Task to complete:
Using the word "Would" as the filter, copy each matching line from the records.

Input data:
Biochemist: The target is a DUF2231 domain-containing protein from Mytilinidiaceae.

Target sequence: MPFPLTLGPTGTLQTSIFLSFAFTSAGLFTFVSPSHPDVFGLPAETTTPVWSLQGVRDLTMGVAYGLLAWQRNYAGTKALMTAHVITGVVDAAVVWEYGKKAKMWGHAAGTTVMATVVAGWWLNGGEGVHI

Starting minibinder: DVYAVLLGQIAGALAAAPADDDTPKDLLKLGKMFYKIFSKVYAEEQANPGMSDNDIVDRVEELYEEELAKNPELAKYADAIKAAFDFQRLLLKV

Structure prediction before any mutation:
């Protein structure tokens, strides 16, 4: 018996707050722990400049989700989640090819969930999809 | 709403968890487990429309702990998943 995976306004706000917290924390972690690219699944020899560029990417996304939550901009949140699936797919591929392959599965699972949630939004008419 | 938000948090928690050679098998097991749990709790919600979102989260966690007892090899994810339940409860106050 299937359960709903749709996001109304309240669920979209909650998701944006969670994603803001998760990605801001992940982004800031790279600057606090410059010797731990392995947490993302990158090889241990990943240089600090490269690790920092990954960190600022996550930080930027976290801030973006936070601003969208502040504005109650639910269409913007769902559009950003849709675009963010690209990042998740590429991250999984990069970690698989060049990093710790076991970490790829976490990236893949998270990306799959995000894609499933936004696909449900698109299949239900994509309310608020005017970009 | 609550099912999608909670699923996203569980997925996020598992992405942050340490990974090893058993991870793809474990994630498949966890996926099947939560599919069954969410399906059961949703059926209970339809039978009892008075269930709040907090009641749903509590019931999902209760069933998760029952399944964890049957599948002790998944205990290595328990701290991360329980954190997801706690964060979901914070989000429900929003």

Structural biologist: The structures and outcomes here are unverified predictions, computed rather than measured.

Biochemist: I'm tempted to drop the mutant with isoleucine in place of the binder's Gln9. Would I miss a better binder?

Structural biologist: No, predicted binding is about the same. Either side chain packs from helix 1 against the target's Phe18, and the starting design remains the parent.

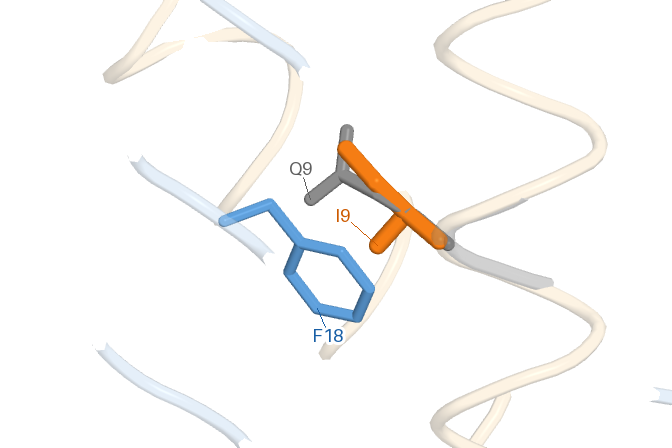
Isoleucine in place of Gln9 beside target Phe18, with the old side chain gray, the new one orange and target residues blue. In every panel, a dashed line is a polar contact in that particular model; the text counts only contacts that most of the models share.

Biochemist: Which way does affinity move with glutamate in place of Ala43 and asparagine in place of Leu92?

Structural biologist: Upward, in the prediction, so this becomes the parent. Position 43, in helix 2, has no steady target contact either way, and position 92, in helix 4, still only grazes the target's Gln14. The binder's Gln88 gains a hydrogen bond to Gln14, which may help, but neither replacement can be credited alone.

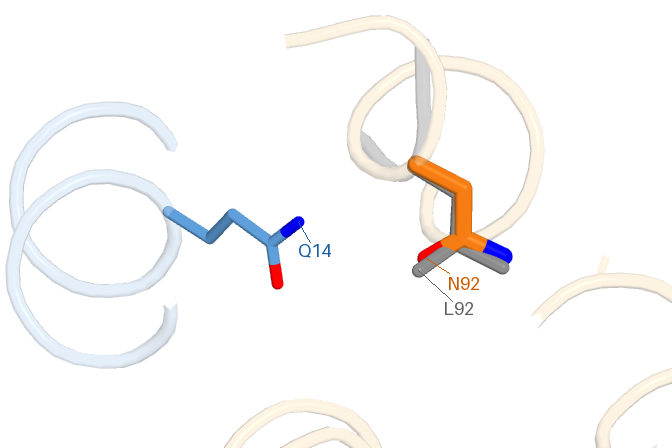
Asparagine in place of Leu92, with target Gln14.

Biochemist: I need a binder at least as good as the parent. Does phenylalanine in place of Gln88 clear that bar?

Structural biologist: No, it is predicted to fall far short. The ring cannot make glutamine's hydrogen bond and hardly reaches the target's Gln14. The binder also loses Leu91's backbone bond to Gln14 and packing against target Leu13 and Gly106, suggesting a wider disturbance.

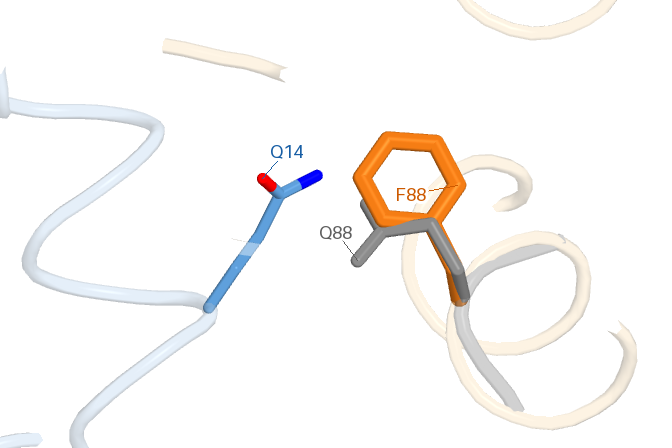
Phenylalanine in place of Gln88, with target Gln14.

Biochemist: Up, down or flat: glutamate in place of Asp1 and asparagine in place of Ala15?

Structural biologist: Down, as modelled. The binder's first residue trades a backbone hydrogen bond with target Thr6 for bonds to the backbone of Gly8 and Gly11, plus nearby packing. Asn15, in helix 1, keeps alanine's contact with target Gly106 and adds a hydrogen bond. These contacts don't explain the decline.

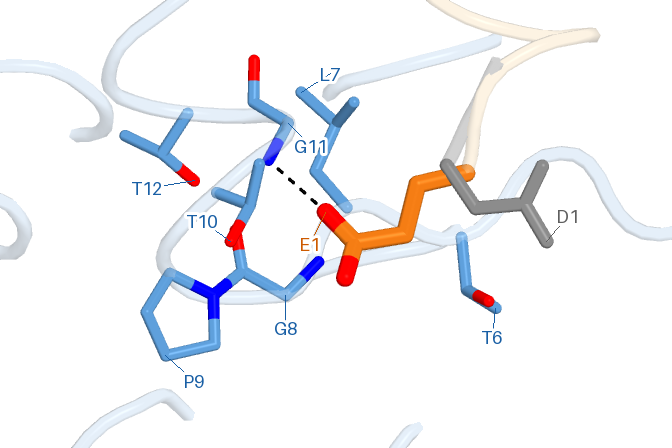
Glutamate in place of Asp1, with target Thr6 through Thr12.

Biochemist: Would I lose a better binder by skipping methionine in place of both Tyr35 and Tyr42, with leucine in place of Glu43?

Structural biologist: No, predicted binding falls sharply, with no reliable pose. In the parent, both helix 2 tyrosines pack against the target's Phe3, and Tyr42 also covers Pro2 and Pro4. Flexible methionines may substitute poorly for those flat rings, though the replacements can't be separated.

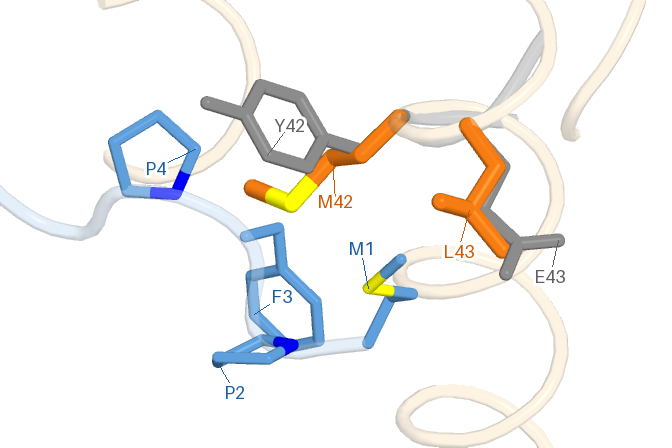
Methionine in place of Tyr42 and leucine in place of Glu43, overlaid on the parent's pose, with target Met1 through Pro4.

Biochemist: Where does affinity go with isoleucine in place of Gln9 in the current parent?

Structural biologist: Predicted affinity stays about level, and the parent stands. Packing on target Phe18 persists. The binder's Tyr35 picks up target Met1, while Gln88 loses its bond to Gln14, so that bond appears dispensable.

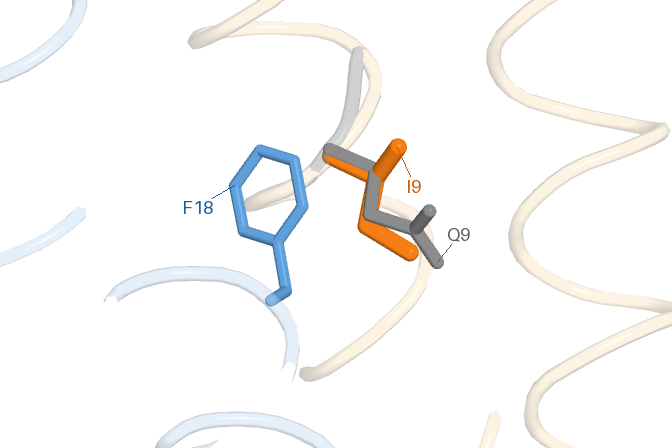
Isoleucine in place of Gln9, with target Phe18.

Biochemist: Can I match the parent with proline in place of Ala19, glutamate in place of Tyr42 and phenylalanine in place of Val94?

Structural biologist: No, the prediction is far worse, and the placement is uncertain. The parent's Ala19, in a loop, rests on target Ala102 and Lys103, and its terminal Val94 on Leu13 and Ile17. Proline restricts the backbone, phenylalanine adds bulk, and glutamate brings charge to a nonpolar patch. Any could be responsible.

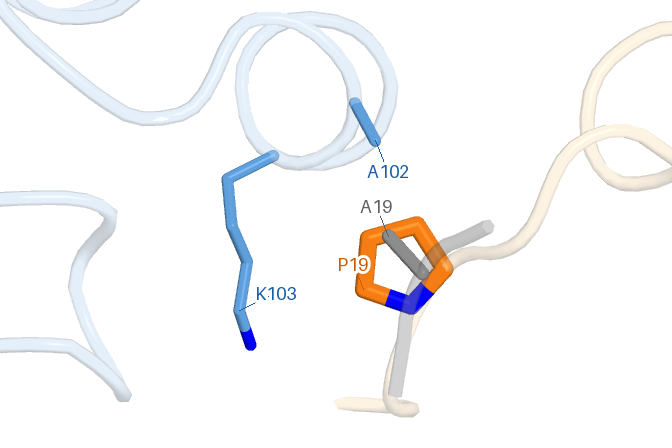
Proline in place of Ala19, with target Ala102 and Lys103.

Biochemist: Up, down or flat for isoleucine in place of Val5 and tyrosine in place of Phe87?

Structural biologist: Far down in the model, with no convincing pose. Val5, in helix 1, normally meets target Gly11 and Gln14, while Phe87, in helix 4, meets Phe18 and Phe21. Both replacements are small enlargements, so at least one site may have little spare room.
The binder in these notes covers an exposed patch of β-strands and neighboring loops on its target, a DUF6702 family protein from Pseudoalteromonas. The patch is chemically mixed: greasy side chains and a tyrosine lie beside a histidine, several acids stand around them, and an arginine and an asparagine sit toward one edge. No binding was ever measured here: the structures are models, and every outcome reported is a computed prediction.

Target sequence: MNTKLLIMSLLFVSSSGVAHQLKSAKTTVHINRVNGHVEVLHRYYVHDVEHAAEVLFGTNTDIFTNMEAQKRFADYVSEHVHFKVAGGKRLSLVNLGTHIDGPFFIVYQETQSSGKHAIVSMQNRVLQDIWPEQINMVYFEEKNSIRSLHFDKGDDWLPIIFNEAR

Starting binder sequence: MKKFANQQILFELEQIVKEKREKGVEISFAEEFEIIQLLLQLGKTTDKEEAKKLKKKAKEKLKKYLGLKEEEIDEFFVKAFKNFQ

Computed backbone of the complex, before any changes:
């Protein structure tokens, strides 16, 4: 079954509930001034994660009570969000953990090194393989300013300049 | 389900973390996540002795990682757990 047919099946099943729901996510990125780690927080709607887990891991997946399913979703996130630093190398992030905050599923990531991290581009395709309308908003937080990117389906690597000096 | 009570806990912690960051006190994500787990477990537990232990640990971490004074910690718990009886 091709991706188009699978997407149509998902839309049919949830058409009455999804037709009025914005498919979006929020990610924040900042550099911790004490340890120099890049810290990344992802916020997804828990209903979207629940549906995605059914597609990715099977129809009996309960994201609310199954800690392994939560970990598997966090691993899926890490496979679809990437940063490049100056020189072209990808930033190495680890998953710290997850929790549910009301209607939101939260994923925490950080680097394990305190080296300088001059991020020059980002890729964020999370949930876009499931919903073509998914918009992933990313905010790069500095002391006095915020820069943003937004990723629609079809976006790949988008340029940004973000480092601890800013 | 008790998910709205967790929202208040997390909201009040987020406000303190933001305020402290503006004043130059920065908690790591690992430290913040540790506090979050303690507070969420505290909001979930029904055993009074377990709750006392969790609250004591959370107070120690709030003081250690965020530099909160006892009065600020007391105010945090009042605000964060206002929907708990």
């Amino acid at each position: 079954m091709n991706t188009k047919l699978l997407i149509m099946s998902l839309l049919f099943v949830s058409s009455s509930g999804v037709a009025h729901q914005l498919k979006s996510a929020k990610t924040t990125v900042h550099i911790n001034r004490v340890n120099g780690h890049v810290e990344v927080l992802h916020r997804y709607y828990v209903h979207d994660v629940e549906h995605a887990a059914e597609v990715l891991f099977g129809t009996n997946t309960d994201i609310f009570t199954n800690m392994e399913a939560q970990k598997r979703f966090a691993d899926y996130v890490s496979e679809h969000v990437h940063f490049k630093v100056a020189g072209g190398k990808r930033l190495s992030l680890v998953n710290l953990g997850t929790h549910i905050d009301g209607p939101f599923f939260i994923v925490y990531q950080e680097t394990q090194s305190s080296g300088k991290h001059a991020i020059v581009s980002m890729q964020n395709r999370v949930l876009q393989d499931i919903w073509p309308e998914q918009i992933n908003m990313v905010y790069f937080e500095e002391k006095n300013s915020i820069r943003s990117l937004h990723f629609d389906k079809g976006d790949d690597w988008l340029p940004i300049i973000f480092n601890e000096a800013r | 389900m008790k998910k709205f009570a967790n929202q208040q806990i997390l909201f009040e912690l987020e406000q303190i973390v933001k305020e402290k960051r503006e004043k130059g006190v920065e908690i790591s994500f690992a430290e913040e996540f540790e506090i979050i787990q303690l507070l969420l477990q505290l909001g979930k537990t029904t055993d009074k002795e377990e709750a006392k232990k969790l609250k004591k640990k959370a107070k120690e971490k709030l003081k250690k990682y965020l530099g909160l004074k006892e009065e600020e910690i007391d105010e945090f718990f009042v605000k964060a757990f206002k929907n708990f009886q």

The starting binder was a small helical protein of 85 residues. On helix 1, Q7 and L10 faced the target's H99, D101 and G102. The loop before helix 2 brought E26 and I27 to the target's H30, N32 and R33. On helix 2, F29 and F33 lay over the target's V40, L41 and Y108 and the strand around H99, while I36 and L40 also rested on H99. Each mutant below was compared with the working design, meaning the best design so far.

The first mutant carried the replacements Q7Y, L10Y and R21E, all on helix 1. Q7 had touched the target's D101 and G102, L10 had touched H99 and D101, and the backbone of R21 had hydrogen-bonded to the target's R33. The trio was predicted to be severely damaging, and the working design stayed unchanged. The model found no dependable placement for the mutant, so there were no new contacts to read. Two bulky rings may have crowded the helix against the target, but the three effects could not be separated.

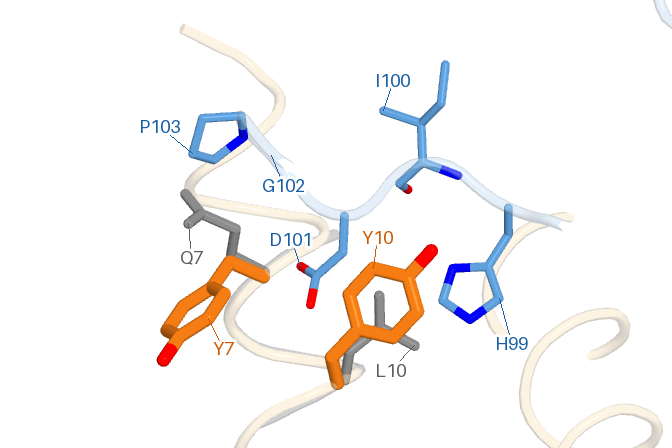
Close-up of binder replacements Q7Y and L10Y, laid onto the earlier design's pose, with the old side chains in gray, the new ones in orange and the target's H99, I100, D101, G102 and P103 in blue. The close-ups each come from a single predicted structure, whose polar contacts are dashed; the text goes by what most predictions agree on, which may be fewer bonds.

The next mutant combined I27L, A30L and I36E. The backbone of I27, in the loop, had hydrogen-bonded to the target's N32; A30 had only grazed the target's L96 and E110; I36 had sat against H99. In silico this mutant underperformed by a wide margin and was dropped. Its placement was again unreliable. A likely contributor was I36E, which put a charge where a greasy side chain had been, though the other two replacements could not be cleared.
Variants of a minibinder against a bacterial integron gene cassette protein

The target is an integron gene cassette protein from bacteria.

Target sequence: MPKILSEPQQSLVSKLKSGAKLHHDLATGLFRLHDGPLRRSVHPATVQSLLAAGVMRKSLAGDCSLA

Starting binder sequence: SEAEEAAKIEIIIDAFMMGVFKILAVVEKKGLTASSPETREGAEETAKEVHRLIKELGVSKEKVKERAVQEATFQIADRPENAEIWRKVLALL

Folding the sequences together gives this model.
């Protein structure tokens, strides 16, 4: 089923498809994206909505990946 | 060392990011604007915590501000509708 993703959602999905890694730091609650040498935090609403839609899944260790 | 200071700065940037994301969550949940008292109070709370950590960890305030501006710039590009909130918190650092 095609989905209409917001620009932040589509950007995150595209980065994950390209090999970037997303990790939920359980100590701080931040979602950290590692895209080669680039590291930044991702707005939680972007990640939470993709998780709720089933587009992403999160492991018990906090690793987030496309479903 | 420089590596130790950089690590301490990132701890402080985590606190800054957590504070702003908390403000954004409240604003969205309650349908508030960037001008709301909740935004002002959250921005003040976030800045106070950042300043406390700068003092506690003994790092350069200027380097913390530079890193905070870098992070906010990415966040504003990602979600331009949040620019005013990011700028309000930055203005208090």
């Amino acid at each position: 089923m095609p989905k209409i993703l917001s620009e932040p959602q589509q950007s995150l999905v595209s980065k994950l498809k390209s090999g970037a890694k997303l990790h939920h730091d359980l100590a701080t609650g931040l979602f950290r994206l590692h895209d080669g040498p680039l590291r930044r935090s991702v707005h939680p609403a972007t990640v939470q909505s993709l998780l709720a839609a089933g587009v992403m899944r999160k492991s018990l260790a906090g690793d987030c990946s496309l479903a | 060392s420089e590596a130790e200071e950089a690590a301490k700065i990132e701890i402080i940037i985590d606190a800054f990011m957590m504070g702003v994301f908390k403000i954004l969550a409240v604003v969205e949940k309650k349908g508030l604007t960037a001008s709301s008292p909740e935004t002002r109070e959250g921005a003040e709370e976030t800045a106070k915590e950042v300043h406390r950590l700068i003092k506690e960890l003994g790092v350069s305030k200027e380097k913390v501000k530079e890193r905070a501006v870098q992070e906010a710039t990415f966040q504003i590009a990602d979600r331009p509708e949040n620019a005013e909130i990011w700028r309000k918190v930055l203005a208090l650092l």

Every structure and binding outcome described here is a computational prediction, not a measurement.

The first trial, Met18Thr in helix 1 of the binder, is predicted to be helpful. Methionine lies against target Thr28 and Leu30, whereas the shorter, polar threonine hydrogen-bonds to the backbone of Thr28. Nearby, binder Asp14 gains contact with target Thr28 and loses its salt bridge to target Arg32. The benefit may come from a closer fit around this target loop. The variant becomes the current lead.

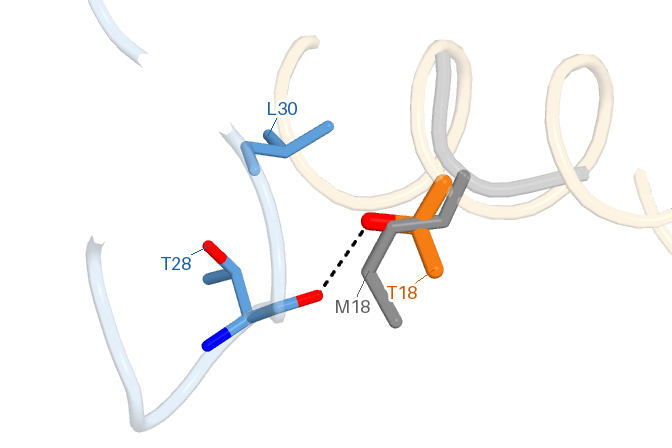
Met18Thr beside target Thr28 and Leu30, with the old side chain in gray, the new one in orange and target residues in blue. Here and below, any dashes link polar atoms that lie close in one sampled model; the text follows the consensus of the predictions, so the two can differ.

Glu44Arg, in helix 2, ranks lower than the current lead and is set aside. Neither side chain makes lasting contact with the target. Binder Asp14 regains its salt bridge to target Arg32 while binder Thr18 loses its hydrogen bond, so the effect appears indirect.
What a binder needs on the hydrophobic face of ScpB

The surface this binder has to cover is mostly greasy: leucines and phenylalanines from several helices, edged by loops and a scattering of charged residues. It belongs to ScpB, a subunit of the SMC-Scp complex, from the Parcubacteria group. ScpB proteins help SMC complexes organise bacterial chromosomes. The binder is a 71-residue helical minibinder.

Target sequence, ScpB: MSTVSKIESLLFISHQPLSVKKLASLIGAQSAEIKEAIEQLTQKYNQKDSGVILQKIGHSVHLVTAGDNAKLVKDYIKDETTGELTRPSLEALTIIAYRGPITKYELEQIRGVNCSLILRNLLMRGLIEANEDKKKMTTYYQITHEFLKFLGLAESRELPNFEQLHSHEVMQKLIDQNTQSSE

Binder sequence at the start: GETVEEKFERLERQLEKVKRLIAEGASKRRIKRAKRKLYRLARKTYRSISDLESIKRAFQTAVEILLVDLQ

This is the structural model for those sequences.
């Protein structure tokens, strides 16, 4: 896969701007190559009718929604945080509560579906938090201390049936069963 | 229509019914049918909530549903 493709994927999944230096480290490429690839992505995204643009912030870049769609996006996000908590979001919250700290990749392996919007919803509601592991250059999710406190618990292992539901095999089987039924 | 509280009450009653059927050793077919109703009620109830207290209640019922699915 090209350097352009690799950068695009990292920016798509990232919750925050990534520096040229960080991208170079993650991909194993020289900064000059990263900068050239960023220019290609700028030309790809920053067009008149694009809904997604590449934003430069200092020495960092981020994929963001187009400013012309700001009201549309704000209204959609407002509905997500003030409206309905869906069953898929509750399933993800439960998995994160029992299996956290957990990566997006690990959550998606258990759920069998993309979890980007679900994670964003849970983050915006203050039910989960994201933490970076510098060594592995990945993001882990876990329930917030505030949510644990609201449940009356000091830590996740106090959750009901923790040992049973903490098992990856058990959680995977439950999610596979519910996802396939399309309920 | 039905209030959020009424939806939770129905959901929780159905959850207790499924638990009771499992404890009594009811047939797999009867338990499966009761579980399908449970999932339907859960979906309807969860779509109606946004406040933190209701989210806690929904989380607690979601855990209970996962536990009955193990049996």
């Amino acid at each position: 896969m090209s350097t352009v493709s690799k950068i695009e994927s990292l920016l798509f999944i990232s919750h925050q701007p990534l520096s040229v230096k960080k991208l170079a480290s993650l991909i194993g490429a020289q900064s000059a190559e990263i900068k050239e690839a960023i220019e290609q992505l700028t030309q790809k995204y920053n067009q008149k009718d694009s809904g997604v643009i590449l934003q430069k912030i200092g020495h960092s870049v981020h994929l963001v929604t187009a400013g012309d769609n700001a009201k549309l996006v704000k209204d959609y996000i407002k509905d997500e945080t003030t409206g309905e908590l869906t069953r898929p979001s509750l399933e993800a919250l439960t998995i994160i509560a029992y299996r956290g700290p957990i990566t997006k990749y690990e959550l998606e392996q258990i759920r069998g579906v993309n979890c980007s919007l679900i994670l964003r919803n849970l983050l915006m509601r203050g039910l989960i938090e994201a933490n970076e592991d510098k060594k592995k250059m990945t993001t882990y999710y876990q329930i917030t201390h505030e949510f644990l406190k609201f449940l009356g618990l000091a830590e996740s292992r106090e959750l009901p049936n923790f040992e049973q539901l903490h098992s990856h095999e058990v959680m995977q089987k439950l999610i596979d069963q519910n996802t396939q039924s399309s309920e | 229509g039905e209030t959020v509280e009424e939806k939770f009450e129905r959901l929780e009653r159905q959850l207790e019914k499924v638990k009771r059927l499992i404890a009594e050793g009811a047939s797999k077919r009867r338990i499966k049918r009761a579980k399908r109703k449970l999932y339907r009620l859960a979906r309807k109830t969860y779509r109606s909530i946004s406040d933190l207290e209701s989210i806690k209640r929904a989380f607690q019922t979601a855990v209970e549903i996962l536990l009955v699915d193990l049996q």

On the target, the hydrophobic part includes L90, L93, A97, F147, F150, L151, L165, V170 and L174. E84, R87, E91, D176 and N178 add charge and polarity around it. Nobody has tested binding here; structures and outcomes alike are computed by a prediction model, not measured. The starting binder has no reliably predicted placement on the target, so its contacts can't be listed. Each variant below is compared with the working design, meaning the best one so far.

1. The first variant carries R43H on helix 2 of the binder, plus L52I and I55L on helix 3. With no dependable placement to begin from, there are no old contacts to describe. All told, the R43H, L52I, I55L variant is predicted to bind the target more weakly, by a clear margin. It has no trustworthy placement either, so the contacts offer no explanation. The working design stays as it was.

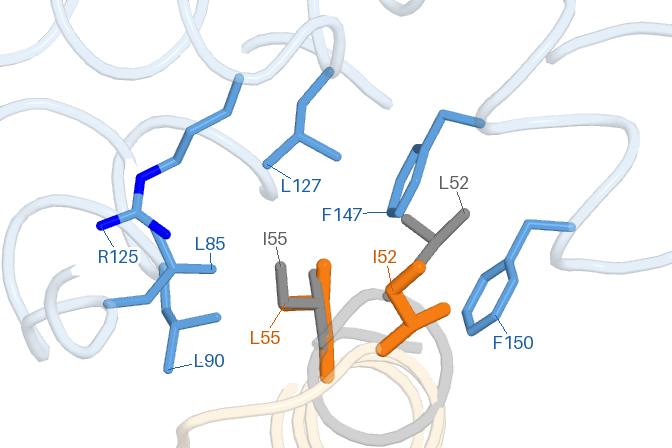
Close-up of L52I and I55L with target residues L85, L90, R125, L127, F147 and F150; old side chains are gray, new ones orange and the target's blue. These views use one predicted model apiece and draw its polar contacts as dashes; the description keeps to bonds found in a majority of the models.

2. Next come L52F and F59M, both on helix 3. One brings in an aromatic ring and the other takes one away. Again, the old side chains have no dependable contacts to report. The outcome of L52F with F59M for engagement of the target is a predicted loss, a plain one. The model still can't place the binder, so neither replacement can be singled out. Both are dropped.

Reply:
Biochemist: I'm tempted to drop the mutant with isoleucine in place of the binder's Gln9. Would I miss a better binder?
Biochemist: Would I lose a better binder by skipping methionine in place of both Tyr35 and Tyr42, with leucine in place of Glu43?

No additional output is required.